On top of this, any wage gains would be offset by increased health care costs. Among many increases Boeing tried to shove through was raising annual out-of-pocket maximums for a family of three or more, from $4,000 to $6,000 per year.
The biggest contract issue revolves around outsourcing. According to TheStreet.com, about 70 percent of the work on Boeing aircraft today is done by outside employees. As a result, the IAM is pushing to strengthen contract language to ensure no union member will be laid off because of subcontracting. Boeing has refused this language.
Boeing could easily meet the IAM’s demands. It is flush with cash. Since the last contract was ratified, profits have been $8.5 billion. The company has made $13 billion since 2002, with $4.1 billion of that coming last year alone. Profits were over $2 billion in the first half of this year.
It’s clear that Boeing hoped to use the union’s undemocratic constitution to its advantage. For a strike to happen, even if a majority of members vote the contract down, two-thirds must vote for a strike to take place. Boeing’s “last, best and final” offer frontloaded the contract with money, as management tried to buy off one-third of union members in the strike vote.
Boeing was banking on a change in the demographics of the workforce to shove through a concessionary contract. According to Bloomberg.com, in 2005, when 18,500 workers walked out, there were only 37 machinists under the age 30. Now there are 2,300–about 10 percent of the IAM membership in Boeing’s main Everett manufacturing hub–because Boeing has recalled laid-off workers and hired new employees.
While the average machinists salary is about $54,000 a year, more than 4,000 machinists make less than $30,000, according to the union.
The overwhelming strike vote proved management couldn’t buy off newer workers. People like Jun Delos Santos, who makes just over $13 an hour, show why. When asked what the biggest single strike issue was for him, he said, “To me, I want to take care of my brothers here at the union who are retiring. I have a friend here who wants to retire, but he can’t because the medical care is too expensive.”
This is the fourth strike by the IAM in the last 20 years–following earlier strikes in 1989, 1995 and 2005–and the seventh in the IAM’s history.
This time, the stakes for the IAM–and for the labor movement overall–are higher.
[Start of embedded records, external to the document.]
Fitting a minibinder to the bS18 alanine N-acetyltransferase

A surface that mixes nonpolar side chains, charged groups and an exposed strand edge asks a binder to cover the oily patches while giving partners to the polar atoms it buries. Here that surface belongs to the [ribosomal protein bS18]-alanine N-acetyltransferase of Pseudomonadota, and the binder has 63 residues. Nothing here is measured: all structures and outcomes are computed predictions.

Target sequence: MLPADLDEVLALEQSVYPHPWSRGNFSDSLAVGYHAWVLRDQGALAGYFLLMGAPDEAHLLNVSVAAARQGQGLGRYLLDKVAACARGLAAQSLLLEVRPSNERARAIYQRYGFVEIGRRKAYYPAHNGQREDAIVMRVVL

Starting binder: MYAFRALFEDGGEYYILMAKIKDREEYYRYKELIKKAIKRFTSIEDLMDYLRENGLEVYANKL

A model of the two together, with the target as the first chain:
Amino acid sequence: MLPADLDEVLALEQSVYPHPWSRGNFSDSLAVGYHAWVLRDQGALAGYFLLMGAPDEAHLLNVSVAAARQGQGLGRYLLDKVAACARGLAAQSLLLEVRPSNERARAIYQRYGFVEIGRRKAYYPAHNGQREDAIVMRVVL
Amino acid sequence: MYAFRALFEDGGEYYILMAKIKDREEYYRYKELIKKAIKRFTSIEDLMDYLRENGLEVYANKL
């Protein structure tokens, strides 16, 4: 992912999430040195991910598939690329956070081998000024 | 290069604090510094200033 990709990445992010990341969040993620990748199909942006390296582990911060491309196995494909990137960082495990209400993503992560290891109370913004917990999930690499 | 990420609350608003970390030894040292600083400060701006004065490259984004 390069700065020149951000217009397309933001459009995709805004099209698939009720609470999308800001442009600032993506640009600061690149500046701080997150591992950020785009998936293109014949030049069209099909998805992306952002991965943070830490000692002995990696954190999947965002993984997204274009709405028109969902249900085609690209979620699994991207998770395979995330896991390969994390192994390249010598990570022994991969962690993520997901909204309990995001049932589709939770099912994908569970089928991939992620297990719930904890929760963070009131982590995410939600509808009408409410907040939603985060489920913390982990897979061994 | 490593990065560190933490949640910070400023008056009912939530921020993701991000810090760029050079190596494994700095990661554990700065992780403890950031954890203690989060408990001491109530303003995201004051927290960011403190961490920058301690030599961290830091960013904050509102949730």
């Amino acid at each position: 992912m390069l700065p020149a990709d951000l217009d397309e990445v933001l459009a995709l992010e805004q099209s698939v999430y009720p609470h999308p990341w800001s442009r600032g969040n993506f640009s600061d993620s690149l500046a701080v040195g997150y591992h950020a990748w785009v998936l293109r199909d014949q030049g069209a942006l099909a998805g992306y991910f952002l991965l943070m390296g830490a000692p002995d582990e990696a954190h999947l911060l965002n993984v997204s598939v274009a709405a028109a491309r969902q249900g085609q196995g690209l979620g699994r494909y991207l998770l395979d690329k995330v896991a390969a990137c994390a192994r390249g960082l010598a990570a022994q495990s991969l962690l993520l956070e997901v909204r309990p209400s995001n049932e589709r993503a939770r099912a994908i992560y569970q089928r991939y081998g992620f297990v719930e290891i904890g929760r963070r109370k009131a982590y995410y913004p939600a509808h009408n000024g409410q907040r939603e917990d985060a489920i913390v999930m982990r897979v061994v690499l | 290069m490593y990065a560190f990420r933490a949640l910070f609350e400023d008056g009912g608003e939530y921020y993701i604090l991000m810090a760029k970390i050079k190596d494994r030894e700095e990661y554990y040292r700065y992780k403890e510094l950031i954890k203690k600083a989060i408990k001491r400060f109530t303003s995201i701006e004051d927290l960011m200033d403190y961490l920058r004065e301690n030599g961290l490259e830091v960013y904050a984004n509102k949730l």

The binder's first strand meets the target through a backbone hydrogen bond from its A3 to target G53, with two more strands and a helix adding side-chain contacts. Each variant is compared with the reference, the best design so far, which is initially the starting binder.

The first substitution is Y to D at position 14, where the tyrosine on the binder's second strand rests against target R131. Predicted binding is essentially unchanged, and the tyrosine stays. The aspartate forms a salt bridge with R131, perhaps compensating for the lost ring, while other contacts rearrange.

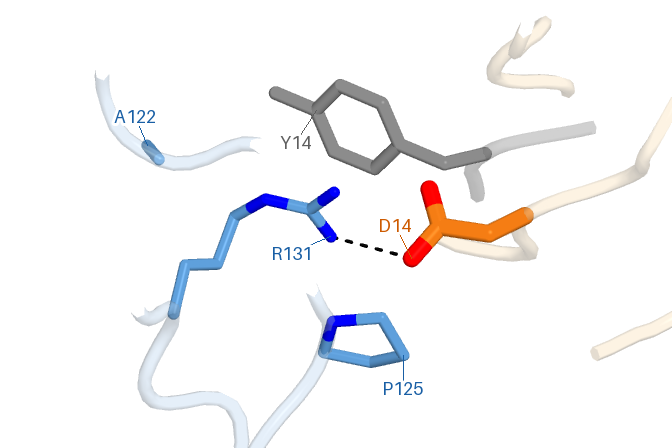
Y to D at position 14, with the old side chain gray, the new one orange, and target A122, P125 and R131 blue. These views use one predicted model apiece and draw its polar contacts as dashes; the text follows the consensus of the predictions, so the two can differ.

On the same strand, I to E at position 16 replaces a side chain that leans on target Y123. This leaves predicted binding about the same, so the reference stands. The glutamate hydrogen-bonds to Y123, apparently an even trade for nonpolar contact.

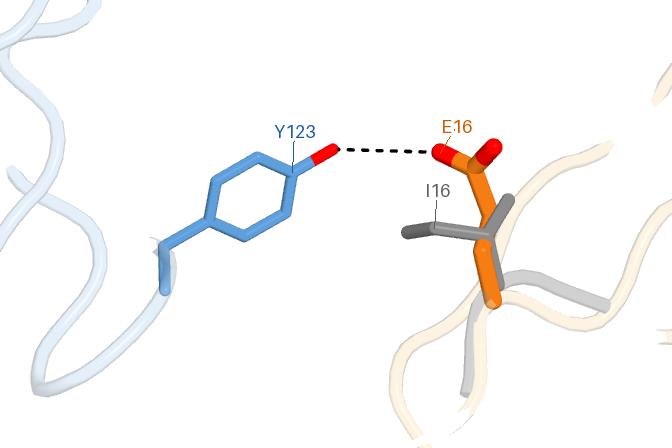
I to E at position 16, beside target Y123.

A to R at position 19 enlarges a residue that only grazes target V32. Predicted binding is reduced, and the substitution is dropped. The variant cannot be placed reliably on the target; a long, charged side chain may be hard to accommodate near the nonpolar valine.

In addition to being the world’s second-biggest commercial airplane manufacturer, Boeing is also the Pentagon’s number two military supplier. According to TheStreet.com, Boeing is the largest employer in Washington state and largest exporter in the U.S.
But as powerful as Boeing is–it has $10 billion to try to wait out the strikers–the machinists have the power to take on the company and win. In fact, the IAM arguably has the most leverage it has ever had, thanks to Boeing’s backlog of more than 3,400 aircraft it has orders to build. This eight-year backlog–worth $346 billion in future sales to Boeing–is the biggest in its history.
The company has a backlog of 900 orders, worth $155 billion, for the new 787 Dreamliner alone. According to Business Week, it’s the most anticipated commercial jet in history. However, the 787 is more than 15 months behind schedule. The delay has cost Boeing some $2 billion or more. As a result, a strike could cost the company $120 million a day, or $3 billion a month, as customers’ planes sit idle on the production lines.
Boeing workers have a sense of their power–and the rank and file is as angry as ever. On the day of the strike vote, more than 7,000 machinists marched from the plant in Everett to the IAM hall to vote. At the same time, some 2,000 of the 3,600 machinists from the Renton plant marched and rallied.
At the Everett picket line, Paul Thai, a seven-year veteran who has been laid off twice in the last 10 years, summed up well why the strike was happening. “We build the plane,” he said. “We build the profits for the company–us union members, 27,000 of us to build a plane. We make the profits for the company. They need to give more to us.”